> [WHAT YOU ARE ASKED TO DO] Please give nothing except the number of lines in the records below that include the word "loses".

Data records

+ + + + + + +

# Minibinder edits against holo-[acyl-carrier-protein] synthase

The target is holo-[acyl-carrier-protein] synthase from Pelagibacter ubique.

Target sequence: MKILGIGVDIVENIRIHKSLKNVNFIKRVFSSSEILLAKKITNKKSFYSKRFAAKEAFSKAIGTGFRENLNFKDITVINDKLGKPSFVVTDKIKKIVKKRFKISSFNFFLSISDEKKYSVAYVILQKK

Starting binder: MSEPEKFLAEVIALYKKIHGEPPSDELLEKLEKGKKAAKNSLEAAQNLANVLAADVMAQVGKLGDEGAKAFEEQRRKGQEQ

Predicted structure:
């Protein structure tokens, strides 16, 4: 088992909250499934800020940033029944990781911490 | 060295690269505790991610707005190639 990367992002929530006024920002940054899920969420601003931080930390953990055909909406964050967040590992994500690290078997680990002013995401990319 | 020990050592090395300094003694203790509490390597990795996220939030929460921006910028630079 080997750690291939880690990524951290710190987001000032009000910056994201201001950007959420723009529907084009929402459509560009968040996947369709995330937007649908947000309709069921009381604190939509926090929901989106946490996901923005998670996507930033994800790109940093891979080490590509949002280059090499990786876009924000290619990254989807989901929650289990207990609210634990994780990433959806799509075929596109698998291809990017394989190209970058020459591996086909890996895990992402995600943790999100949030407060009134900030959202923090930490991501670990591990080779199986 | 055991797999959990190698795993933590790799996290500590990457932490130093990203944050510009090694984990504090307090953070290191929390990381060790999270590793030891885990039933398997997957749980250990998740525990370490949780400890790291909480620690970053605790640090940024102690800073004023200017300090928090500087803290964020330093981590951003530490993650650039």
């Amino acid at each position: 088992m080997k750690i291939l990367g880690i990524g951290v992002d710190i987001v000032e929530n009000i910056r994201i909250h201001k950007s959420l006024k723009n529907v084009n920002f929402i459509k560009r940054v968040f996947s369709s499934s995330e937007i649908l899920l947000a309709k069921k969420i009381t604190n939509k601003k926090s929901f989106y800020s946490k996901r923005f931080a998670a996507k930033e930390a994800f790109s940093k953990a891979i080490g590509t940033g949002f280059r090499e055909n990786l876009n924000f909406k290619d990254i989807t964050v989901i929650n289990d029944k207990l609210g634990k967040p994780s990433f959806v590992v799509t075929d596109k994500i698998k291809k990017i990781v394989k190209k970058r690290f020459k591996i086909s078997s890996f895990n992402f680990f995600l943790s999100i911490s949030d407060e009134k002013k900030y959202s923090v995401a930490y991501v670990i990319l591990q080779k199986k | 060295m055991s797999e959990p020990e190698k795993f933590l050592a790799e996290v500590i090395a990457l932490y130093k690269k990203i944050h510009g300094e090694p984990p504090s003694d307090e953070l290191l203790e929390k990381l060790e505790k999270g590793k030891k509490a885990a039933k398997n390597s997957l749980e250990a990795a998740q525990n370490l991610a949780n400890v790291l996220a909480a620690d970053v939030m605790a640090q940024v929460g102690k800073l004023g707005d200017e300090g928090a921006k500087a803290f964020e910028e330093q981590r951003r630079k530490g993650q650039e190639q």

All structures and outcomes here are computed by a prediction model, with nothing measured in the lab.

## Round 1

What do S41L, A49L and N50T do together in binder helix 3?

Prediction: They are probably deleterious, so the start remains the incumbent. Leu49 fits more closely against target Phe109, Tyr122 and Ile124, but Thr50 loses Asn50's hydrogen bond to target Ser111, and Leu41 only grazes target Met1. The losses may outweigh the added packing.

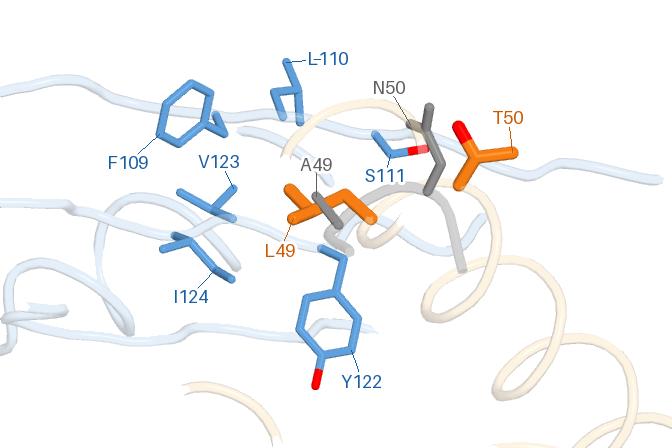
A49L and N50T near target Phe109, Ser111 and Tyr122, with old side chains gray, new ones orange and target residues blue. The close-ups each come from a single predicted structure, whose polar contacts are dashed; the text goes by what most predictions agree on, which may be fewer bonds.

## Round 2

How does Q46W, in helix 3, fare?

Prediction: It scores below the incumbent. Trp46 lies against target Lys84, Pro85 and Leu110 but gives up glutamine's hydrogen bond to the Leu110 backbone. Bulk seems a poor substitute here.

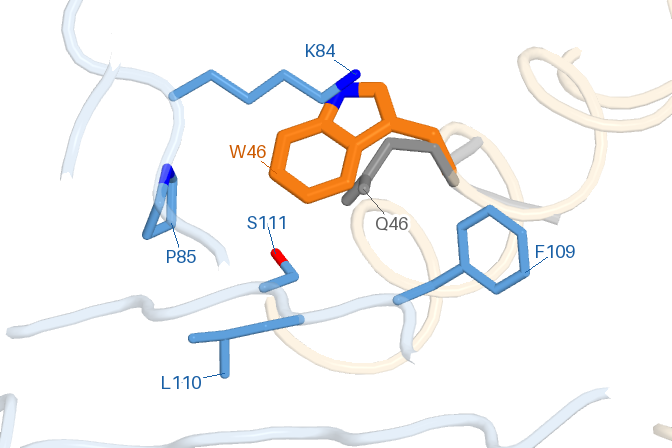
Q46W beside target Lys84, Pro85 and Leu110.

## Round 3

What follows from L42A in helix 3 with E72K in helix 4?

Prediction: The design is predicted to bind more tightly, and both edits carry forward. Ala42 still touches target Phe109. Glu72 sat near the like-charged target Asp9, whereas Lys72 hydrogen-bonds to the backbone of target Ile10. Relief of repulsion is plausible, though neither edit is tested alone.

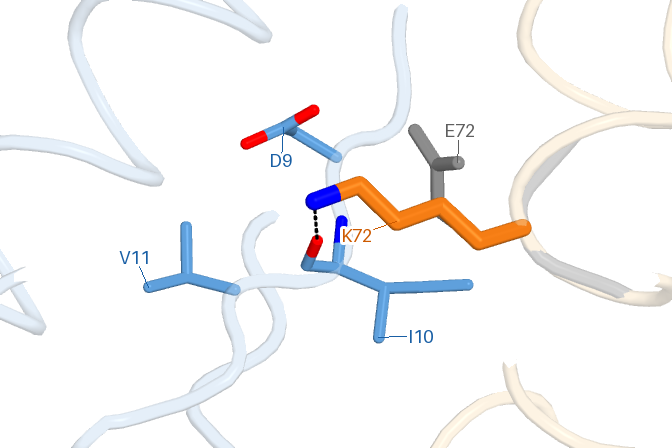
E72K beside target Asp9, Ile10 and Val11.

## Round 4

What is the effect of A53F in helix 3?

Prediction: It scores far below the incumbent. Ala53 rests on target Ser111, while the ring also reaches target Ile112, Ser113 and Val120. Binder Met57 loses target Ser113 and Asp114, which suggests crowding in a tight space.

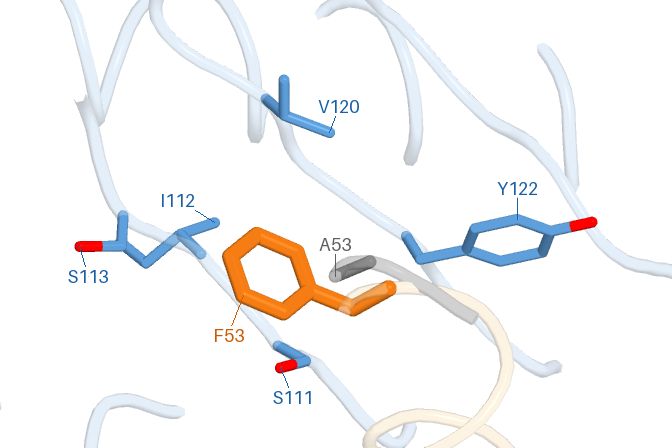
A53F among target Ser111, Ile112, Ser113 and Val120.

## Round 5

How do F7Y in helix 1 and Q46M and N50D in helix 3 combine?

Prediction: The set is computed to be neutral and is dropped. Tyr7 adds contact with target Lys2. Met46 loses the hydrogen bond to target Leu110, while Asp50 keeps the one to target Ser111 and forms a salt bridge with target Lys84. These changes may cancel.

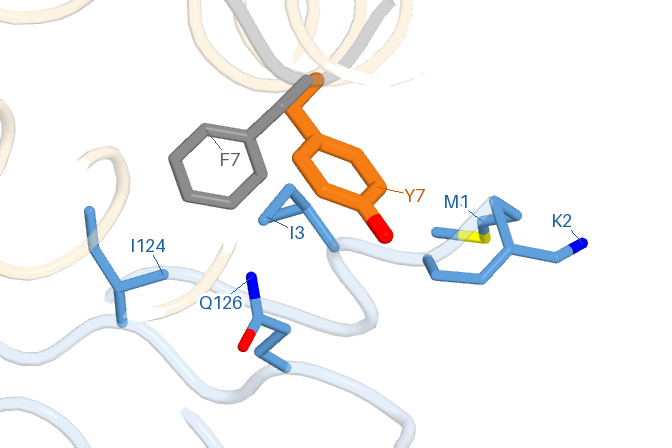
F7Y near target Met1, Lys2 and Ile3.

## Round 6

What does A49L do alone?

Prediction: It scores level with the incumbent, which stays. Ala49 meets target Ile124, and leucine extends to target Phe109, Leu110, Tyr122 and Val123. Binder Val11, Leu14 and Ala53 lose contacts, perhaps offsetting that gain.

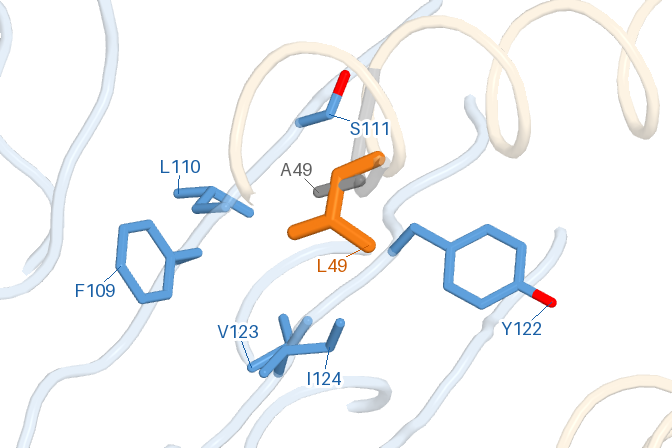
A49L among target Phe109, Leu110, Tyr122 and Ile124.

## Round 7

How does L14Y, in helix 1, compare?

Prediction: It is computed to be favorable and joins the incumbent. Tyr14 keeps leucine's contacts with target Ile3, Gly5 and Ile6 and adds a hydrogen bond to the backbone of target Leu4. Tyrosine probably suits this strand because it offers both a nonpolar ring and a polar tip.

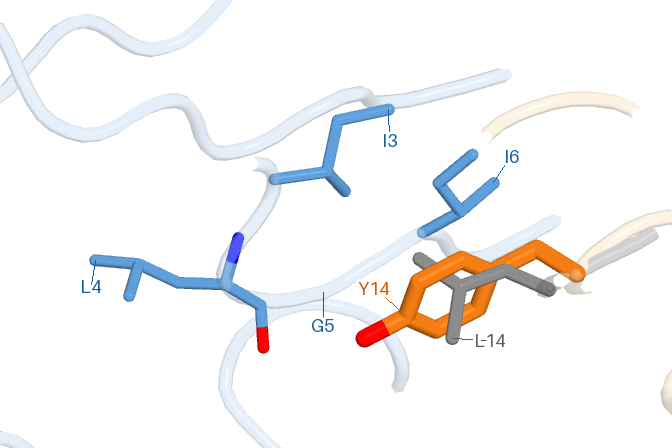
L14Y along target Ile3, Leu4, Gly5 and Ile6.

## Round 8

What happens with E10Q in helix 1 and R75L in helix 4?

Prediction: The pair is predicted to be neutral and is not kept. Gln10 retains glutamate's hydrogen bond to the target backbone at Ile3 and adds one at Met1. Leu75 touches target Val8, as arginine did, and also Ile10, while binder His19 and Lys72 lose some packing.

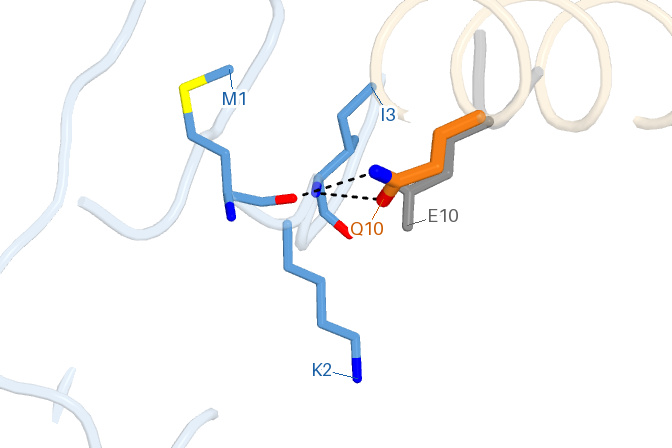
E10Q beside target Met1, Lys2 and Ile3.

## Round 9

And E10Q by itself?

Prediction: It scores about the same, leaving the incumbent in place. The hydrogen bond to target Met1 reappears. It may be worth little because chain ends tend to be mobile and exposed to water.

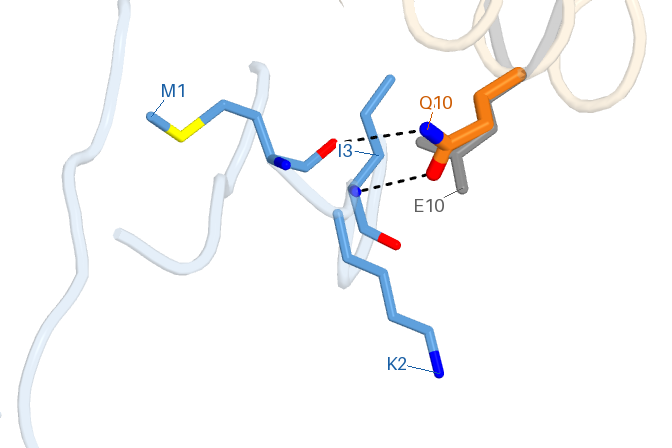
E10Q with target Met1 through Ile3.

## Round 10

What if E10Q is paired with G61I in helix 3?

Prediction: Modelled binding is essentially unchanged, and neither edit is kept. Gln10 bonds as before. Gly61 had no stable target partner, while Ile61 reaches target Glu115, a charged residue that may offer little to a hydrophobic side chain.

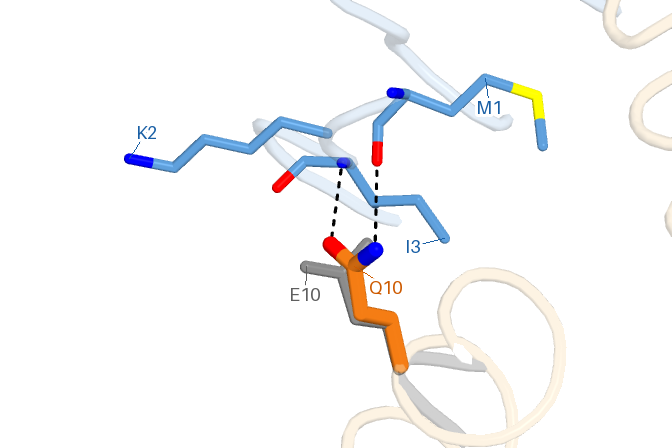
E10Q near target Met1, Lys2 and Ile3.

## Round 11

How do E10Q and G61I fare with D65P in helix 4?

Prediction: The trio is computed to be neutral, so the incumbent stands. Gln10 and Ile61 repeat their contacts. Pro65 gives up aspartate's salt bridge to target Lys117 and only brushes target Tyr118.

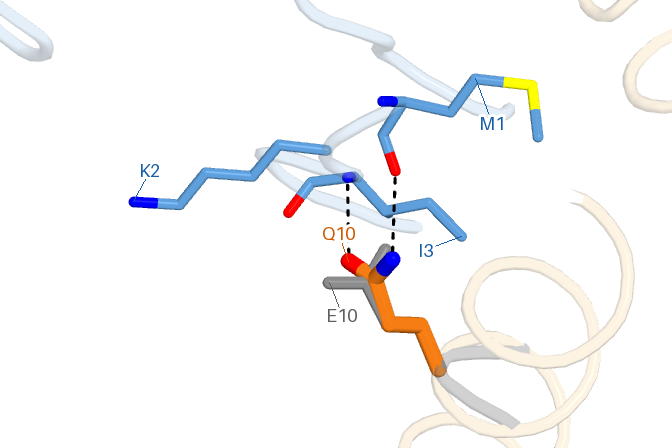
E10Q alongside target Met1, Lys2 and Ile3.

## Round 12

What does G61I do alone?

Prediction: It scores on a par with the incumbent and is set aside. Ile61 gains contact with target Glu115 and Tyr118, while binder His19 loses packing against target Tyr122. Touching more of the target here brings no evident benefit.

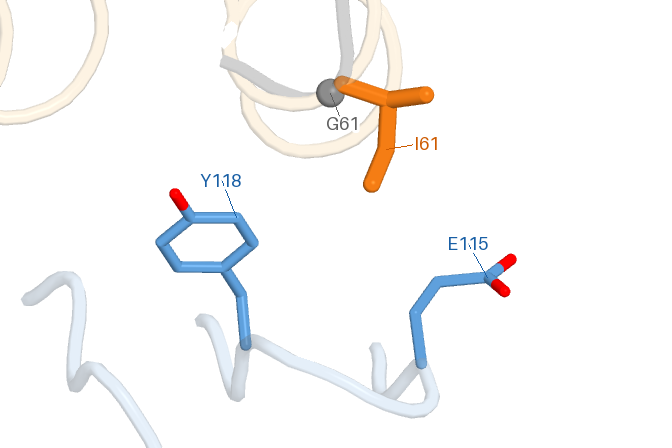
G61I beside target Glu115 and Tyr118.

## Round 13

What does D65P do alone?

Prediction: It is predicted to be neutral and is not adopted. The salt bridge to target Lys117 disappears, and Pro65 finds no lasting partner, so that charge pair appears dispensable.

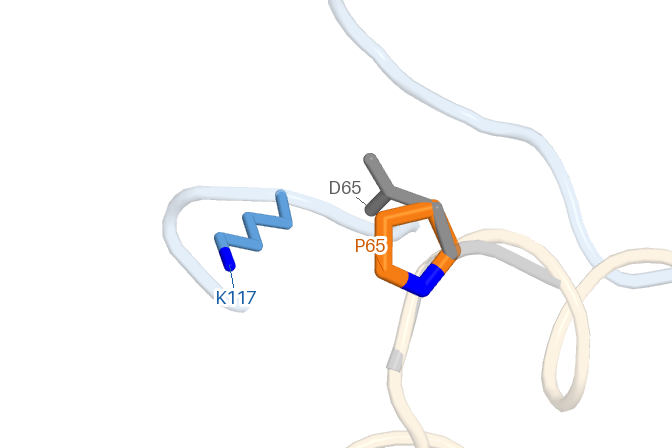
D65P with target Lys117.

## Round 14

+ + + + + + +

> [REPLY TO THE TASK] 4